Pasupati Bridge or Pasupati Overpass (Indonesian: Jembatan Pasupati, Sundanese: ) is a bridge that connects the north and east of Bandung through the Cikapundung valley. It has a length of 2.8 km and a width of 30–60 m. The road is built over Jalan Pasteur, which is a long street flanked by the palm trees that characterize the city of Bandung. The bridge and overpass are known for their colorful display, particularly at night, which has become emblematic of Bandung as a whole. The overpass and bridge connect to the main Cipularang Toll Road from Jakarta, and have greatly improved the traffic flow from the Greater Jakarta area into Bandung. Under the bridge, there is a park named Pasupati Park.

== History ==
The elevated highway structures in Bandung are given the name Pasupati. They formerly took the name Paspati, which may have been unfortunately misinterpreted as the Sundanese “pas mati” - "when death". Pasupati is a portmanteau of Jalan Pasteur and Jalan Surapati.
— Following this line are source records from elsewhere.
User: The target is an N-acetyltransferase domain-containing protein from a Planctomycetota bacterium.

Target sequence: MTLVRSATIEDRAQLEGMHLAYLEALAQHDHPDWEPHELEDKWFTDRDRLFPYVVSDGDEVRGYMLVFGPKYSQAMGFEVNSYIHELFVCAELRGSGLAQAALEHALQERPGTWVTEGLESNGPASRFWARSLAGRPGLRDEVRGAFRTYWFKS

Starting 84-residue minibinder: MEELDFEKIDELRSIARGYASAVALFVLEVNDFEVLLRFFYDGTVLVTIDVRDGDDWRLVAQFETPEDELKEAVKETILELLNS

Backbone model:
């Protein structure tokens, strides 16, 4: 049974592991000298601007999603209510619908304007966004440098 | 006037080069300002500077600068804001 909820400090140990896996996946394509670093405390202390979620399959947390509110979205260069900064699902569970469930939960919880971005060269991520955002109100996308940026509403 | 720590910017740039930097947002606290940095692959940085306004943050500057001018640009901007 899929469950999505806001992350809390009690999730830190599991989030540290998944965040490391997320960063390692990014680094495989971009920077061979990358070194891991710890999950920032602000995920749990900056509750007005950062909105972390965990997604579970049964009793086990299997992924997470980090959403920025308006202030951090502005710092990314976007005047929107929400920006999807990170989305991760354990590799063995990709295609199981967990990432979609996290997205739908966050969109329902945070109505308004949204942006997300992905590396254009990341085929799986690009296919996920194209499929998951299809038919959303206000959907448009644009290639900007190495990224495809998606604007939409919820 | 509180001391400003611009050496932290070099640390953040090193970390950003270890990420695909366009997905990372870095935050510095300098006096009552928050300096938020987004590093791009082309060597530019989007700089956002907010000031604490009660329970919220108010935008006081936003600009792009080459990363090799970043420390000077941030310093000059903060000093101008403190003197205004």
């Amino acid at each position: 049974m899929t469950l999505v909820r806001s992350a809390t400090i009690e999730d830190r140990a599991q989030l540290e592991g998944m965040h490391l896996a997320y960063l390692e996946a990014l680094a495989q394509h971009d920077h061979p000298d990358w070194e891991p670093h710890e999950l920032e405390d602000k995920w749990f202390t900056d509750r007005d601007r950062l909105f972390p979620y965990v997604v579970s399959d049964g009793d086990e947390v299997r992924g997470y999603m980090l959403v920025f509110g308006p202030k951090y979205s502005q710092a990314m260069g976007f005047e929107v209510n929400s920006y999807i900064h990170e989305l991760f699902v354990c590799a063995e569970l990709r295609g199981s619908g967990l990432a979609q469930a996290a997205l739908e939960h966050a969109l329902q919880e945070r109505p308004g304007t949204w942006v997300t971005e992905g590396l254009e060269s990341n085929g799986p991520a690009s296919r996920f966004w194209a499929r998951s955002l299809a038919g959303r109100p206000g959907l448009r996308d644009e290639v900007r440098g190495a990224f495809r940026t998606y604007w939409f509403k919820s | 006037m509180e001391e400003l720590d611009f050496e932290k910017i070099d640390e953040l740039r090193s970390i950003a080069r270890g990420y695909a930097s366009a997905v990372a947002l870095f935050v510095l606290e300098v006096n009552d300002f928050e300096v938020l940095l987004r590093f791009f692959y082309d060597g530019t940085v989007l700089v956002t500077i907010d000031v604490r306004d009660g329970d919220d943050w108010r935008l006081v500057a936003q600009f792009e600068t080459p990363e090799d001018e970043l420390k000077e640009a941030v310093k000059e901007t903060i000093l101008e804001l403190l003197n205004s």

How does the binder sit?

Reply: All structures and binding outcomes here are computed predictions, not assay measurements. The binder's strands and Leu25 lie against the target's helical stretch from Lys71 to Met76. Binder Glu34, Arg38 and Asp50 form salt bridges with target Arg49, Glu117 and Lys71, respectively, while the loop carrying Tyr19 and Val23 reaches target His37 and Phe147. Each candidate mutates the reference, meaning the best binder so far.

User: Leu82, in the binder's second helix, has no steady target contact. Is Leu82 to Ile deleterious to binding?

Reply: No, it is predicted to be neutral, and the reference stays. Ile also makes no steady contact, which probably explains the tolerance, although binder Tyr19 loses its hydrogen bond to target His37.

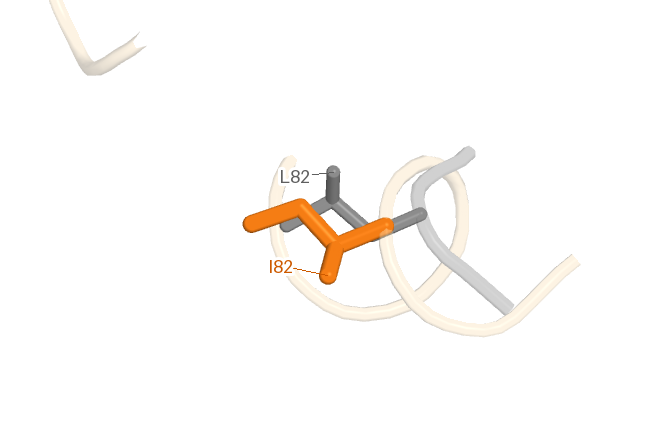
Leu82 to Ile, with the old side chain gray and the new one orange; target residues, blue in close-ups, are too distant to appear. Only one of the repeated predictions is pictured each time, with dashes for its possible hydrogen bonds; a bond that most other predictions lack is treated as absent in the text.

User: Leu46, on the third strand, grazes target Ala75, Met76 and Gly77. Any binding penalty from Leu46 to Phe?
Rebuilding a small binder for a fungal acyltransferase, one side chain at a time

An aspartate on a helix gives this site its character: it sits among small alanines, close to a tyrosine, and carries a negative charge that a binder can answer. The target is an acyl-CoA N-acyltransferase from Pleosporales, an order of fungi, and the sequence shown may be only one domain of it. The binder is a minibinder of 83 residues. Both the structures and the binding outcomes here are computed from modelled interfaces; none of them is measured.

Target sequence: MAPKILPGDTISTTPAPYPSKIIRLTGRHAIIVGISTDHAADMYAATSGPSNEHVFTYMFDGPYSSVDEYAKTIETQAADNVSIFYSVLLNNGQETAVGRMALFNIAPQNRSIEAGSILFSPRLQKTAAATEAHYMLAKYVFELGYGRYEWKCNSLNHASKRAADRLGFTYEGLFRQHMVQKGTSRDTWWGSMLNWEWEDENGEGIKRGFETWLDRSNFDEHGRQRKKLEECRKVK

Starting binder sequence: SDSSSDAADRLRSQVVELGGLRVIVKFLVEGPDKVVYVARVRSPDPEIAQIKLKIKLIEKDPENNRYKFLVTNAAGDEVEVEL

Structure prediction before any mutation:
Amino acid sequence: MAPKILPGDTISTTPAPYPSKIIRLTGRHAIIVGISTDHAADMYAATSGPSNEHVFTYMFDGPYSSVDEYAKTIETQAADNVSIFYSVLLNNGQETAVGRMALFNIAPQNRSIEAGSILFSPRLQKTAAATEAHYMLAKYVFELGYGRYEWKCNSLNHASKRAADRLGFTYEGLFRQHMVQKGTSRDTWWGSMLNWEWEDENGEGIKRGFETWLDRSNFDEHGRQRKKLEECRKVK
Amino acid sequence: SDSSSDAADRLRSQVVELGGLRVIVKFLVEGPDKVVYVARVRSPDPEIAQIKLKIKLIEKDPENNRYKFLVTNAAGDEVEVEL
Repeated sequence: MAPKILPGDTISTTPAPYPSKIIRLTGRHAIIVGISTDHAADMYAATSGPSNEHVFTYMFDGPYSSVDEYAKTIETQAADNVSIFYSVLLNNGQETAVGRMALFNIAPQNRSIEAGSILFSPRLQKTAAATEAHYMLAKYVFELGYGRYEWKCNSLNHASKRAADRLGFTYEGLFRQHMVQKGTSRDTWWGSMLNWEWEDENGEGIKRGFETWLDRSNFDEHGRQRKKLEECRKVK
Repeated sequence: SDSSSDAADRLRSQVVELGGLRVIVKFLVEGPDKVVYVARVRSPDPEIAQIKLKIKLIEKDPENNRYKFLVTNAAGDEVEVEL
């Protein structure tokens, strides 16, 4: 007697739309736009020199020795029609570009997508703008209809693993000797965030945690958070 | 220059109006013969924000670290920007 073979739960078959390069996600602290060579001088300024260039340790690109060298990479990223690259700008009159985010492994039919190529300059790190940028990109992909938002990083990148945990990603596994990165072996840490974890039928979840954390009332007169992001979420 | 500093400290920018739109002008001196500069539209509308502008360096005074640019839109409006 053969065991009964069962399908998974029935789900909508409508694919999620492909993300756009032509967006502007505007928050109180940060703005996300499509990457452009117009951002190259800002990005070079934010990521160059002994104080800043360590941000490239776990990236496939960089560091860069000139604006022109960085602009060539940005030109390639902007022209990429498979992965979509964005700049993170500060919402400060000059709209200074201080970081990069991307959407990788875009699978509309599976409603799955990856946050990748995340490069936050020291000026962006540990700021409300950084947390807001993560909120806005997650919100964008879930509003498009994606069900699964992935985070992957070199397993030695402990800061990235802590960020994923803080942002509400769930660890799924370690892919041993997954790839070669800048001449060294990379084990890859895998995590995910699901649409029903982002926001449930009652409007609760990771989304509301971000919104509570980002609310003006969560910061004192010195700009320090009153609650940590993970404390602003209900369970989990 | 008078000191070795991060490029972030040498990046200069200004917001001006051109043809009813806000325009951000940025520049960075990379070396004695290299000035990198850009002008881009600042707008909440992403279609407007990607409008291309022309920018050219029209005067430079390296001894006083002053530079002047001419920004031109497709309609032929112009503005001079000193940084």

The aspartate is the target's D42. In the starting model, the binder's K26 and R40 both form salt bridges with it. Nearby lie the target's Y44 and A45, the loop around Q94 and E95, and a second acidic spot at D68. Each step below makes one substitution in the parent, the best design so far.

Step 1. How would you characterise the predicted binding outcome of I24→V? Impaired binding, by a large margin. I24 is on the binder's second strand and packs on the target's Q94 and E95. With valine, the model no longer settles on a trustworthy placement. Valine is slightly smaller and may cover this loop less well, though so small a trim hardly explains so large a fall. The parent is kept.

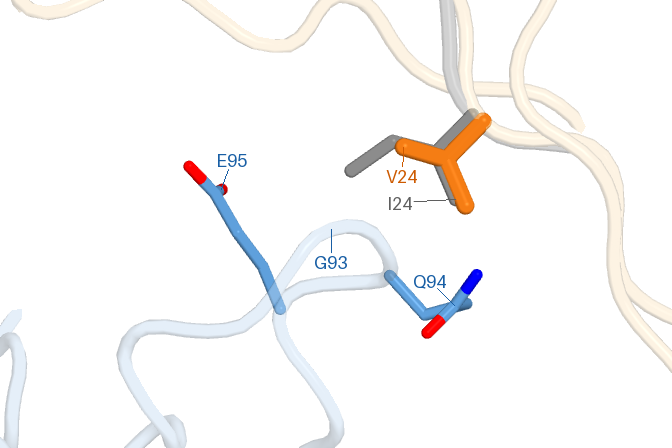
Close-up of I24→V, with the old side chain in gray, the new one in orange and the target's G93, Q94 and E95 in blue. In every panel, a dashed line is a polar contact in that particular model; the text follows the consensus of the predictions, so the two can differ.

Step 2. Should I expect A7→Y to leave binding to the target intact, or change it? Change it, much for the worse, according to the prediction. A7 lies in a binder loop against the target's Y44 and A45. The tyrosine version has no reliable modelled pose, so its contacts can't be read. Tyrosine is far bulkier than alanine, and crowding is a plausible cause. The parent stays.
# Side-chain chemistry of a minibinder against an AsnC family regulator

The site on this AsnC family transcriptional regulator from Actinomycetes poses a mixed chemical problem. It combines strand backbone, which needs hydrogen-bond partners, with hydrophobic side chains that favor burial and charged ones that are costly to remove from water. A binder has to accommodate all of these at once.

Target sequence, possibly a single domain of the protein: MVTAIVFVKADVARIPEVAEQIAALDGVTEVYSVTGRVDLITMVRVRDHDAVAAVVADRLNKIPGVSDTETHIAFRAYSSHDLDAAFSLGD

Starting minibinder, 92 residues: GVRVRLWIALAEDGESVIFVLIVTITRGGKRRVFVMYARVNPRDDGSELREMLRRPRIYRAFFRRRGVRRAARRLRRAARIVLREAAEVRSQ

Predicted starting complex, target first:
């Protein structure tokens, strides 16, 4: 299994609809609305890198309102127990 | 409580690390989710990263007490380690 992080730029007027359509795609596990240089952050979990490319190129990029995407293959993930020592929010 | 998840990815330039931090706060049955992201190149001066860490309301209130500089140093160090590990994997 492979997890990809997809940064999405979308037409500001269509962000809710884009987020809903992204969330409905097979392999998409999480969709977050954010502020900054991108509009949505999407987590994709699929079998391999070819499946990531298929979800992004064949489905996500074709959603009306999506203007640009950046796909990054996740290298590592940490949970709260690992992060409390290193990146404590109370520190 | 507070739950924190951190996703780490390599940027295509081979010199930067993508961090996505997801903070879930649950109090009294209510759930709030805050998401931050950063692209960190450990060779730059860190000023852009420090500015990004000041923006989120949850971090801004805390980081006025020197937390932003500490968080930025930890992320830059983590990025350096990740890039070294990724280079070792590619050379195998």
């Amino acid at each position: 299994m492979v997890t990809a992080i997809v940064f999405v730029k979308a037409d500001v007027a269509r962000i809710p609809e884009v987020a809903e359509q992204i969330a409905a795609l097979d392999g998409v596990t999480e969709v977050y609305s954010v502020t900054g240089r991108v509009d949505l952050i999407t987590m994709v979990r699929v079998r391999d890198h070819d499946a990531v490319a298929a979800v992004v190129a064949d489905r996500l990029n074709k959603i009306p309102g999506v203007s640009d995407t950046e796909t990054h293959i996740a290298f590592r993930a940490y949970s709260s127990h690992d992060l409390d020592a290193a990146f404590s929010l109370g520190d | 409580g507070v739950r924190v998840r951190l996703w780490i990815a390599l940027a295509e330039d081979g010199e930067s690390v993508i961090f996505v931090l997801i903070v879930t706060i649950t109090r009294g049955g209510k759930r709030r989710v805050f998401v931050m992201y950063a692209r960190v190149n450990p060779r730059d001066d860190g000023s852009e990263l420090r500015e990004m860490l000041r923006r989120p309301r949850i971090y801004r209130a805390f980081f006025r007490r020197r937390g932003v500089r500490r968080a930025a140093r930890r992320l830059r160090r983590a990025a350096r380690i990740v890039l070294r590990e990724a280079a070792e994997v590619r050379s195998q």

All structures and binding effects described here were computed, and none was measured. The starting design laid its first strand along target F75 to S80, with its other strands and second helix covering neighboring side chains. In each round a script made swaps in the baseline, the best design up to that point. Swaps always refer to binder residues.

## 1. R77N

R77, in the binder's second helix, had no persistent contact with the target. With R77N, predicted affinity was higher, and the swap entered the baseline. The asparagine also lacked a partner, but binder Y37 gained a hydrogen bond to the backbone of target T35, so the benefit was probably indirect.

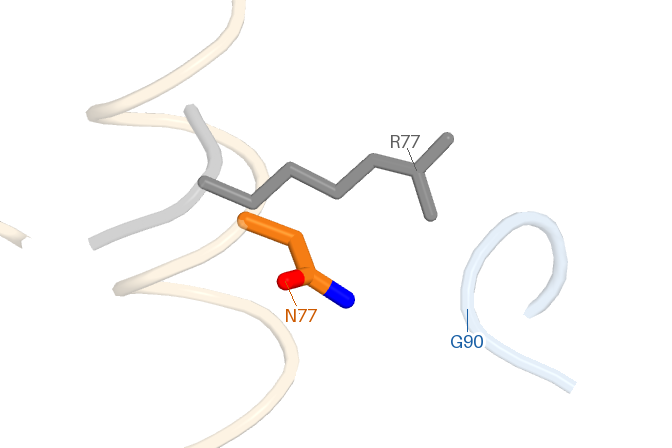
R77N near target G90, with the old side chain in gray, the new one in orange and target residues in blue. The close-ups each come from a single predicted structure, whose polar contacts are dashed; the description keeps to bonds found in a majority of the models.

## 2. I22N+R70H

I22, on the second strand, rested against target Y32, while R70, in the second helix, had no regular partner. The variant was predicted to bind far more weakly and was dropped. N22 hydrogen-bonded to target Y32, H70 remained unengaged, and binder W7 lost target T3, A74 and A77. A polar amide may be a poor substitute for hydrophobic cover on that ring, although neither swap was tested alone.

The Pasupati structures have links back to the town planning work of Thomas Karsten. The current structure was built as a result of an infrastructure grant from Kuwait. After many years of delays and issues, initial trials were carried out on June 26, 2005.

== Structure ==
The Pasupati Bridge is the first in Indonesia that utilizes anti-earthquake technology. A Lock-Up Device (LUD), engineered in France, consists of 76 individual pieces. The bridge has 663 segments overall, supported by 46 poles. Each segment weighs from 80 tons up to 140 tons. The overpass structure includes a long cable-stayed bridge that crosses 161 meters above the Cikapundung valley with no intervening supports. The bridge over the Cikapundung is supported by 19 steel cables consisting of 10 wires on the western side and 9 cables on the eastern side. Each cable contains 91 small cables that each consists of seven smaller cables again. The ten western cables are paired.